Обещания, однако, не принесли никакой пользы. До сих пор не объявился ни один, кто бы видел в Аверни крокодилов, и хотя у исследователей есть научные догадки о том, что даже дети самого малого возраста хорошо осведомлены об их существовании, о чем и говорят во время игр и рисования, крокодилы продолжают злостно пользоваться полной безнаказанностью, которую дает им их ложное небытие. Само собой разумеется, что в подобных обстоятельствах уничтожение их представляется более чем проблематичным, и при этом, разумеется, с течением времени повышается опасность купания в реках и прогулок по сельской местности. Частые исчезновения малолетних, которые полиция из статистических соображений вынуждена относить на счет любительской спелеологии или торговлю девочками, вне всякого сомнения связана с активностью крокодилов. Сплошь и рядом крестьяне соседствующих владений спорят и даже режут друг друга после взаимных обвинений в пропаже овец и телят,— в упорном молчании, которое следует после этих кровавых стычек, психологи усматривают скрытую убежденность, что истинными виновниками являются крокодилы, а персональные наветы как всегда связаны с желанием изобразить неведение, которое вряд ли кого-либо может обмануть. Как объяснить, с другой стороны, что ни разу не был найден хотя бы один скелет крокодила, сдохшего от дряхлости или какого-нибудь заболевания? Местные рыболовы, промышляющие форелью, могли бы с большей определенностью ответить на этот вопрос, но и они молчат,— можно легко догадаться, что костры, постоянно зажигаемые ими по ночам под предлогом заготовки древесного угля, скрывают под толстым слоем полусгоревших ветвей и пней останки, которые в конце концов могли бы подтвердить существование этих вредных животных.

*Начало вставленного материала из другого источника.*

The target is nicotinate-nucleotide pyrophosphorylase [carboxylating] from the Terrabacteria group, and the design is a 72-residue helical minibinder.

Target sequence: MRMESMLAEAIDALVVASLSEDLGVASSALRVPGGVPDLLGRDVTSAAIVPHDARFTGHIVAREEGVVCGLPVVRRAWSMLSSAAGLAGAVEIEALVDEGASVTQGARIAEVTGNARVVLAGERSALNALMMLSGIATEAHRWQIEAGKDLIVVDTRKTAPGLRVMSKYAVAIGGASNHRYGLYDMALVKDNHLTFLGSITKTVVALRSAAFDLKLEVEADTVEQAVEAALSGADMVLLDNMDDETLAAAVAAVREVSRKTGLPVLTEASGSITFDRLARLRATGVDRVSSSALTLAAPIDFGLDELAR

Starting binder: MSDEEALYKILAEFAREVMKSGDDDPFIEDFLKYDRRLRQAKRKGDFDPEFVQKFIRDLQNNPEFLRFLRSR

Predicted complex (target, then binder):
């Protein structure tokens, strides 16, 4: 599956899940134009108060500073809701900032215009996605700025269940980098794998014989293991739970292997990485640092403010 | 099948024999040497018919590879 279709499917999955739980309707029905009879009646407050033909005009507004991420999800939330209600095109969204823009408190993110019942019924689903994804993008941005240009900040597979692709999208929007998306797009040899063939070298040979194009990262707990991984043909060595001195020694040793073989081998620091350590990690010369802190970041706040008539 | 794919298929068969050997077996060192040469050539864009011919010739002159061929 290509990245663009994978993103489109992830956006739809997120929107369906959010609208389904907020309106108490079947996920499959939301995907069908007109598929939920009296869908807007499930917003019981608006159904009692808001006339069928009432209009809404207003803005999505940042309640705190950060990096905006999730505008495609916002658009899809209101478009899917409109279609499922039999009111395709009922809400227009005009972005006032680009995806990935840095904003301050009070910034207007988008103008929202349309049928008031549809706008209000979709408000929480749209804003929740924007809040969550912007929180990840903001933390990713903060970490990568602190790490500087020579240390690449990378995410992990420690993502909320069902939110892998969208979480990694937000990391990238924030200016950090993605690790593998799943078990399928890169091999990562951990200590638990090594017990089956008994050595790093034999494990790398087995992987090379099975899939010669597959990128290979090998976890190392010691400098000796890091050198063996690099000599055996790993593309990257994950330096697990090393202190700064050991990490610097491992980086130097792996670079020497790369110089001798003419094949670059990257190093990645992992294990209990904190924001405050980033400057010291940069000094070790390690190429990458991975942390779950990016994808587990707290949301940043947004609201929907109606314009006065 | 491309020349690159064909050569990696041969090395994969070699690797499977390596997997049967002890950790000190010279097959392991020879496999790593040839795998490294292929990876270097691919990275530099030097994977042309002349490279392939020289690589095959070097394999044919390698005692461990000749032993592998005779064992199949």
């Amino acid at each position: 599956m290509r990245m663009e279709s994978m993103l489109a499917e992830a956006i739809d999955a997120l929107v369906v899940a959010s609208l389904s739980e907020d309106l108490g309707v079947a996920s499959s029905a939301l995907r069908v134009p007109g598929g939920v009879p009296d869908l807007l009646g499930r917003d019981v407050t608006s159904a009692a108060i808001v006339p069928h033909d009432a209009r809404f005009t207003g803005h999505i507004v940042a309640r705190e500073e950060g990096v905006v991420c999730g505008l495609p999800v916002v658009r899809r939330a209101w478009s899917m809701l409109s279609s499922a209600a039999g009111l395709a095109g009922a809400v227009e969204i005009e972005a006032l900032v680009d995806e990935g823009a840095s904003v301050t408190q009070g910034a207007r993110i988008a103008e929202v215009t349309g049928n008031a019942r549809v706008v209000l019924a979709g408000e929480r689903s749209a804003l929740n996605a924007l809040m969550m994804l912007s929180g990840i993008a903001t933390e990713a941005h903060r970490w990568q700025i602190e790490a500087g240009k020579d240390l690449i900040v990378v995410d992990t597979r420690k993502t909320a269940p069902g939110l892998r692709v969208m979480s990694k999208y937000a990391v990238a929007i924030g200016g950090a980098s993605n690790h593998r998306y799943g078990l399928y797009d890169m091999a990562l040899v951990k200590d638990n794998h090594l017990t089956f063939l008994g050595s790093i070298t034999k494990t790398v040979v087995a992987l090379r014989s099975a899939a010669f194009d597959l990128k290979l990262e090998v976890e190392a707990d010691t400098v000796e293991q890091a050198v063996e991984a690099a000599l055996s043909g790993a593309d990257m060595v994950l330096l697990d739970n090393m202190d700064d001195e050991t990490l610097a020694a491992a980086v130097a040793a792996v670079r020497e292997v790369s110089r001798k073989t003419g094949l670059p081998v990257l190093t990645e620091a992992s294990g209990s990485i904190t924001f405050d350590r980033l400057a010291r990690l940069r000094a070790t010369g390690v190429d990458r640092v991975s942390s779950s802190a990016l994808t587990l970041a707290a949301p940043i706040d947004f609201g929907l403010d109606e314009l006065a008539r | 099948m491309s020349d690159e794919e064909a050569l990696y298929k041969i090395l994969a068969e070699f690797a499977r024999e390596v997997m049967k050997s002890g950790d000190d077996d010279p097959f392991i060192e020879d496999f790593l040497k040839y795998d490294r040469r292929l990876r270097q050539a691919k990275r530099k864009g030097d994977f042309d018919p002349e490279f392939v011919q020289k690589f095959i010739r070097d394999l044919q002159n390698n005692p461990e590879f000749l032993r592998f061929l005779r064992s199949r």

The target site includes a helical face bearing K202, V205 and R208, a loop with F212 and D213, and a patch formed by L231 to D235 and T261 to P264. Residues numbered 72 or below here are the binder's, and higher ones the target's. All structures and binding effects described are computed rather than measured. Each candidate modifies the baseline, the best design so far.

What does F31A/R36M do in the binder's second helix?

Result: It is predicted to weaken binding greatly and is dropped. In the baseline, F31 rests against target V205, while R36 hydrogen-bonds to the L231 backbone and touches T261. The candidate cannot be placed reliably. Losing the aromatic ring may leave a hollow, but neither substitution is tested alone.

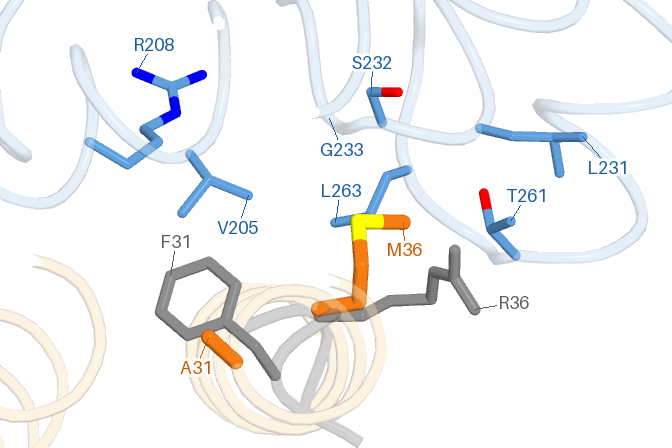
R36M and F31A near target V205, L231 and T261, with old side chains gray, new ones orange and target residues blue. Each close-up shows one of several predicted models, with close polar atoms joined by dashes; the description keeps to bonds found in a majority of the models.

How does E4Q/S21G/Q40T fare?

В ожидании того, что какая-нибудь промашка, невольное признание или игра случая принесут необходимое официальное подтверждение догадки, власти уже давно подготовили необходимые средства для уничтожения огромного числа крокодилов, разоряющих область Аверни. Благодаря просвещенному сотрудничеству ЮНЕСКО, лучшие африканские, индийские и таиландские специалисты предоставили свои методологические разработки и инструкции, которые в считанные месяцы позволили бы покончить с бедствием. В каждом из руководящих органов округа есть ответственное лицо, наделенное всеми полномочиями для проведения молниеносной операции против крокодилов и располагающее в стратегически важных местах складами оружия и высокоэффективных ядов. Еженедельно в специализированных жандармских училищах по борьбе с крокодилами проходят теоретические занятия, а с наступлением осени, когда эти рептилии откладывают яйца и проявляют наибольшую склонность к отдыху на солнце и погружению в спячку, в сельской местности проводятся напряженные манёвры, включающие в себя драгирование рек, исследование бесчисленных пещер и колодцев, а также систематическое прочесывание посевов и амбаров, где могут прятаться самки, выхаживающие потомство. Однако внешне все это пока напоминает обычную кампанию по борьбе с вредными насекомыми, хищными птицами и браконьерами,— понятно, что власти не хотят попасть в смешное положение преследователей животных, существование которых никем не доказано. Само собой разумеется, что крестьяне детально посвящены в смысл готовящихся операций и готовы со всем желанием всячески способствовать их осуществлению, в том, конечно, случае, если это будет соответствовать их вышеизложенной позиции,— касательно последней следует подчеркнуть, что психологи, которые сопровождают экспедиции жандармов, снова подтвердили: любое, даже мимолетное упоминание о крокодилах, высказанное случайно или в целях расследования, вызывает в ответ удивление или смех, а это если никого и не обманывает, то препятствует должному развертыванию операции уже одним тем, что ставит под вопрос безусловно необходимое сотрудничество между крестьянами и вооруженными силами.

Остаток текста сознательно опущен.